| Task directions |
Whenever the word "DSEQEKFIKLLRLYIAATDGDDPKEVLKEFGSLFGVDITDEDDIEDLLSQVEEFFDDNMAVVLRKIIRKFLQ" shows up in a line of the data, copy that line.

───── Available data ─────

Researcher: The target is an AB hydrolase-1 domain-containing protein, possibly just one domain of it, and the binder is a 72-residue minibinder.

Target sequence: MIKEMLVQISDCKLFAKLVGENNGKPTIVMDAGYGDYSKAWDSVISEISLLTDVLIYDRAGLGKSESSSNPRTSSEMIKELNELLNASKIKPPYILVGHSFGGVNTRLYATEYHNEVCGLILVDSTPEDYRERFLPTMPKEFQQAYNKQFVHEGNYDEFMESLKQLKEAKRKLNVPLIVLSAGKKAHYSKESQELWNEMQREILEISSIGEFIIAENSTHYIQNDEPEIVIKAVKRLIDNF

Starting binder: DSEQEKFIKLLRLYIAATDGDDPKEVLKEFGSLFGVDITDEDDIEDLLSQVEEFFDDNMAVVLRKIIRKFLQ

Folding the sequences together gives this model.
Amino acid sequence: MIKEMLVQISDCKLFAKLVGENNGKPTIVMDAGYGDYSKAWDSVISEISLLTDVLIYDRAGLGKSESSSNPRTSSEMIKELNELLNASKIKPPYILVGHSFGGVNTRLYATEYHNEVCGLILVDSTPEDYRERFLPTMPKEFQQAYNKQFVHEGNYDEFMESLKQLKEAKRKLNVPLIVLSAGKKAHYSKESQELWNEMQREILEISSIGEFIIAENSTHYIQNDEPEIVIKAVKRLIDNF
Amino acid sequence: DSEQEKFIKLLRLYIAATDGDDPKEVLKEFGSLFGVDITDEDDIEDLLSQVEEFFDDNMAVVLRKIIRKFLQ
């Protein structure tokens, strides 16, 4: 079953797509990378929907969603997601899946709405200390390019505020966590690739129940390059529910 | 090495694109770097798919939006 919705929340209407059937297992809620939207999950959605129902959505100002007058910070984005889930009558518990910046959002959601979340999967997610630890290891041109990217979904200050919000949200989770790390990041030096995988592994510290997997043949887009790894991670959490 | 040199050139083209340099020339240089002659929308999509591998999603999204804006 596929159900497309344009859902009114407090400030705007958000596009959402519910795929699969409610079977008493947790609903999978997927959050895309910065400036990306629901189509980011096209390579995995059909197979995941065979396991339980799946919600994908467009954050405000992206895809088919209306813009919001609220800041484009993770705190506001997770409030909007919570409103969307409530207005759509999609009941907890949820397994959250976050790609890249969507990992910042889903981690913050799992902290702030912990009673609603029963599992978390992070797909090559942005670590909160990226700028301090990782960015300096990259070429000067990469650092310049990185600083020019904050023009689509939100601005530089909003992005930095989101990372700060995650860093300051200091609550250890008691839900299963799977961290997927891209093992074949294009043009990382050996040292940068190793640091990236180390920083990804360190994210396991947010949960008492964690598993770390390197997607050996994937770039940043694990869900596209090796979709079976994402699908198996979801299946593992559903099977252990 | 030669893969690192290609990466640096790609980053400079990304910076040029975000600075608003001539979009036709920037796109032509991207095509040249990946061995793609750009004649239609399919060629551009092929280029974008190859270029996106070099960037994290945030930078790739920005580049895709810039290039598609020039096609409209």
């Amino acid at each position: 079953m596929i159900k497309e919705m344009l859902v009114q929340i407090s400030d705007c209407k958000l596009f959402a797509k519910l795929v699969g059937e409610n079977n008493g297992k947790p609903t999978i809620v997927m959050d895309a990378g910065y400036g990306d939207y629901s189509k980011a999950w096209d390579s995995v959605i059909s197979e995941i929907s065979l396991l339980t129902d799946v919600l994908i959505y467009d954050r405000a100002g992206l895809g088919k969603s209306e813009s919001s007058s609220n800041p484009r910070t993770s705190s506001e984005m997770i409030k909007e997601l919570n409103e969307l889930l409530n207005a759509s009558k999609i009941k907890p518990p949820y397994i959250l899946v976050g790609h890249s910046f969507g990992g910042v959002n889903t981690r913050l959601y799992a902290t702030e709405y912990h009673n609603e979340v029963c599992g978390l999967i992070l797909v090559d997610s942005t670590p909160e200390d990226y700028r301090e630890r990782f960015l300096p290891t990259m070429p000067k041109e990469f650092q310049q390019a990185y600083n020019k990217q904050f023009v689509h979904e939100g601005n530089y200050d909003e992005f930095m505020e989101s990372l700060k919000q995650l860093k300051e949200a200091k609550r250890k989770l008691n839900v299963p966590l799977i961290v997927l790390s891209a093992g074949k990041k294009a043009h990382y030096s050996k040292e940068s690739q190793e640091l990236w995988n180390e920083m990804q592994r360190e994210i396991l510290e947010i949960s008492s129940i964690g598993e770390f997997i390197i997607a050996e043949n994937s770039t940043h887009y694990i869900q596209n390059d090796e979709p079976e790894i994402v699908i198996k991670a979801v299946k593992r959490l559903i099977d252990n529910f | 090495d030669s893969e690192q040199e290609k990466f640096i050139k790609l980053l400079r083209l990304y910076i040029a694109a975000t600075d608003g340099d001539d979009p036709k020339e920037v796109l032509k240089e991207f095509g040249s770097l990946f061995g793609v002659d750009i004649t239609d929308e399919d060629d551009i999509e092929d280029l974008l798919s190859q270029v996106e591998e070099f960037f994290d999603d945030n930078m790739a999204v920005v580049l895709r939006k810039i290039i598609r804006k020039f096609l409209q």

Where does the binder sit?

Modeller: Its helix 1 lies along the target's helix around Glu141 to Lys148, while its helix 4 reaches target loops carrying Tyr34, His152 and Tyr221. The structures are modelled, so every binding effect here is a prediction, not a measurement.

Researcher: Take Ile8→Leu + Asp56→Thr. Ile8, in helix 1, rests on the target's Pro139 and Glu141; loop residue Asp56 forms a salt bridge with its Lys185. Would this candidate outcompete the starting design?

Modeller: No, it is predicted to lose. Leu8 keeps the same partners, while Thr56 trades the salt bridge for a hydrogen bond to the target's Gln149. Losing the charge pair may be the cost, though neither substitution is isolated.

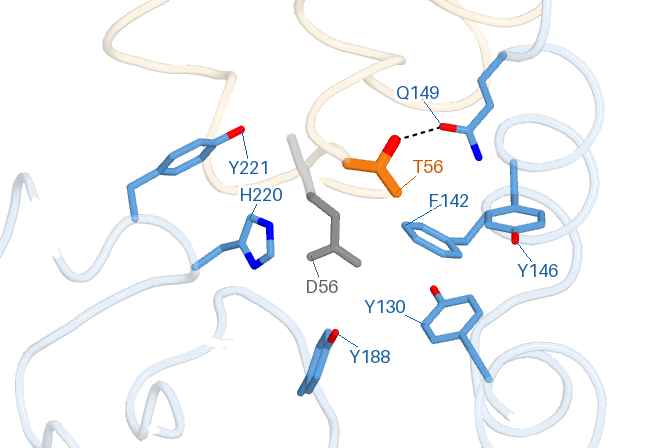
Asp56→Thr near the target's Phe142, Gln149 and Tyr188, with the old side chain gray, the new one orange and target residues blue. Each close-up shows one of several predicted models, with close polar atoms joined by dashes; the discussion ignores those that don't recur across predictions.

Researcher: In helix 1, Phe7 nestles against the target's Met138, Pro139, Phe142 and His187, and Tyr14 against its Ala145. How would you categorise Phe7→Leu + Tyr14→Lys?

─────

| Written response |
Starting binder: DSEQEKFIKLLRLYIAATDGDDPKEVLKEFGSLFGVDITDEDDIEDLLSQVEEFFDDNMAVVLRKIIRKFLQ
Amino acid sequence: DSEQEKFIKLLRLYIAATDGDDPKEVLKEFGSLFGVDITDEDDIEDLLSQVEEFFDDNMAVVLRKIIRKFLQ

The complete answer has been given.